Valentino appendix is a well-described though uncommon situation where a perforated DU is misdiagnosed as appendicitis. Clinical signs of appendicitis are due to inflammatory contents trickling down the right paracolic gutter and thus presenting with tenderness and guarding involving the right lower abdomen. This uncommon clinical scenario is a good example of the importance of careful history-taking before attempting physical examination. The sequence of pain in appendicitis has a distinct pattern due to involvement of two distinct pain pathways. The initial pain is due to stimulation of the visceral pain pathway arising from a mid-gut derivative; hence it is poorly localised and felt around the peri-umbilical area. Once inflammation involves the peritoneal surface of the appendix, the predominant pain type becomes somatic due to parietal peritoneal inflammation. This is sharp in character and predominantly experienced in the right lower quadrant to start with. This change in location and character is important diagnostically and is known as shifting or migration of pain.
Pain due to perforation of a DU is fundamentally different. The event is very sudden and almost always severe to start with, there may be a longer history of upper abdominal pain with relationship to meals in some patients; this almost always is distinctly different than the presenting complaint. The pain of perforation is due to exposure of the peritoneal cavity to irritant upper gastrointestinal contents and is somatic in nature from the onset. The change in location is not accompanied with a change in character of pain and is more akin to radiation rather than shifting/migration of pain.

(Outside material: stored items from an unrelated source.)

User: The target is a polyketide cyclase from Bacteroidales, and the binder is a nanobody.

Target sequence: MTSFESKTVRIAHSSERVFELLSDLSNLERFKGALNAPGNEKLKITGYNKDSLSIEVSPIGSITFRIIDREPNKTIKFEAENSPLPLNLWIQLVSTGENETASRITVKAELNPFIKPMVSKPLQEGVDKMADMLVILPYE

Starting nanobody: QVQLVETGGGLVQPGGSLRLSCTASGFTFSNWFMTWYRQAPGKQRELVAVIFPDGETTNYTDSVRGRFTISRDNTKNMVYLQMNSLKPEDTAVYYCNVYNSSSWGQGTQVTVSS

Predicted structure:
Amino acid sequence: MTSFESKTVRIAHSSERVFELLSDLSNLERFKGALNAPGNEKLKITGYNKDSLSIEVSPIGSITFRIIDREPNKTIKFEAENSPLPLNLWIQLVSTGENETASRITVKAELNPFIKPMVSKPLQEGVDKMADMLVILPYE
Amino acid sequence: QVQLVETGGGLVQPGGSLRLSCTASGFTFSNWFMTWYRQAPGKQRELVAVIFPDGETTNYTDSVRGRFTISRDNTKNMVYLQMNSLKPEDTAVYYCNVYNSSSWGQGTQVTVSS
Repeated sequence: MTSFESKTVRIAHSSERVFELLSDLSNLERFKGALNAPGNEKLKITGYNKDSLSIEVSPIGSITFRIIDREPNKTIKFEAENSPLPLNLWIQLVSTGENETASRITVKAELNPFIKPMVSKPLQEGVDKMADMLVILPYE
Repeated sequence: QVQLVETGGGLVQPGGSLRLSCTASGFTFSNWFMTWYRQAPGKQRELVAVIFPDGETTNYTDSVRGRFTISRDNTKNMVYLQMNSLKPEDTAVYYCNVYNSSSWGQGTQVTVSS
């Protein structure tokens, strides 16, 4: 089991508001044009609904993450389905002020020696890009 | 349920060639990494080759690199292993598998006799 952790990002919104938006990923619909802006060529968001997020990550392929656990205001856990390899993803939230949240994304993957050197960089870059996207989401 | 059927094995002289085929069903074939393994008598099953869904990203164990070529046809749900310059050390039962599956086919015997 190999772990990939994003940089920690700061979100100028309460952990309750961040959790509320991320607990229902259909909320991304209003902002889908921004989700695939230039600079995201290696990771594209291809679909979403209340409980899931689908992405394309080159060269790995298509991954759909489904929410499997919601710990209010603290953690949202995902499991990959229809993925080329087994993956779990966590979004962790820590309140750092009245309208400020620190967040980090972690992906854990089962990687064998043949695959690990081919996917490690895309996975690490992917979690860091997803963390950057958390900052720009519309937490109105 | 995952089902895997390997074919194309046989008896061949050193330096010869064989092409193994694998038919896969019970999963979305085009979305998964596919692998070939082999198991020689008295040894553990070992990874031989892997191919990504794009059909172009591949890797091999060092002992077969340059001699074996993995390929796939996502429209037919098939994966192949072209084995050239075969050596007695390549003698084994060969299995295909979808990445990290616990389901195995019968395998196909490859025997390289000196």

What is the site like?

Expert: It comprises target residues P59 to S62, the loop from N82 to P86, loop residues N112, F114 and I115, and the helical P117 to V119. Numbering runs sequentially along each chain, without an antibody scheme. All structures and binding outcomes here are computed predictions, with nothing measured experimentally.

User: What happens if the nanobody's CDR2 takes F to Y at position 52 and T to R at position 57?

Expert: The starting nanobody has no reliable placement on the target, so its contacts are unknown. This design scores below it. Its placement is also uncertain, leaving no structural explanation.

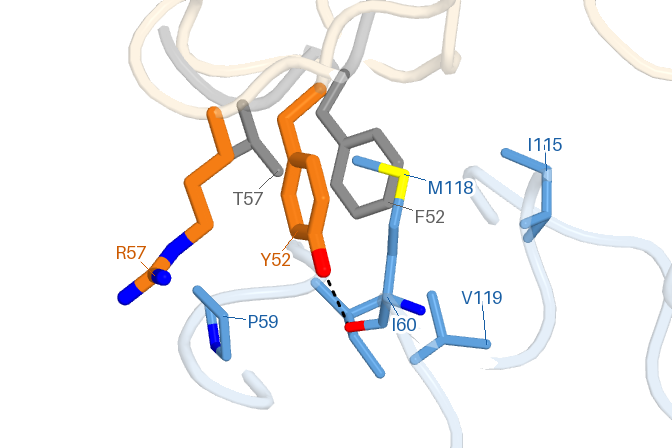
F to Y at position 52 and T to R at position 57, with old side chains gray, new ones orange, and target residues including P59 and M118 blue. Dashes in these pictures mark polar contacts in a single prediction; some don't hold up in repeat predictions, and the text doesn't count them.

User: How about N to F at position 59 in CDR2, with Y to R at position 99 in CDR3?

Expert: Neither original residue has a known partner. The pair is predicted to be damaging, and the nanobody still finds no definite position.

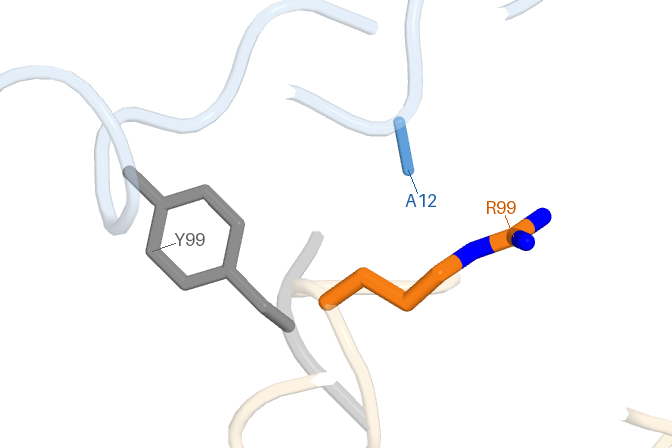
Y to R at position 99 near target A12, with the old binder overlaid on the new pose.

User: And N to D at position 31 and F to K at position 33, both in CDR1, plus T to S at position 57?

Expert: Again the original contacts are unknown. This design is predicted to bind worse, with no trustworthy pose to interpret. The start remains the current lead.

The correct diagnosis should also be suspected if the surgeon is faced with bile stained contents in the right iliac fossa (RIF) with an inflamed but not perforated appendix. With a classical right lower quadrant incision for appendectomy it would typically not be possible to visualise a perforated DU. Faced with such a possibility, the safer thing to do would be to close the primary incision and undertake a formal laparotomy through a upper midline incision. Another approach would be to undertake a \'reverse conversion\'.6 Here an open procedure is converted into a diagnostic laparoscopic approach after closing the primary incision.
With laparoscopic appendectomy rapidly gaining ground, it is possible that the low incidence of missed perforated DU would be eliminated completely at some time in the future.
Appendicitis is a common surgical emergency. The diagnosis is mostly clinical and based on history and physical examination. One of a number of disease conditions that may superficially mimic this clinical picture is a perforated DU. Correct preoperative differentiation should be possible in the vast majority of cases. But surgeons undertaking appendectomies through right lower quadrant incisions should suspect a perforated DU if faced with bile-stained fluid in the peritoneum, especially in the presence of a non-perforated appendix.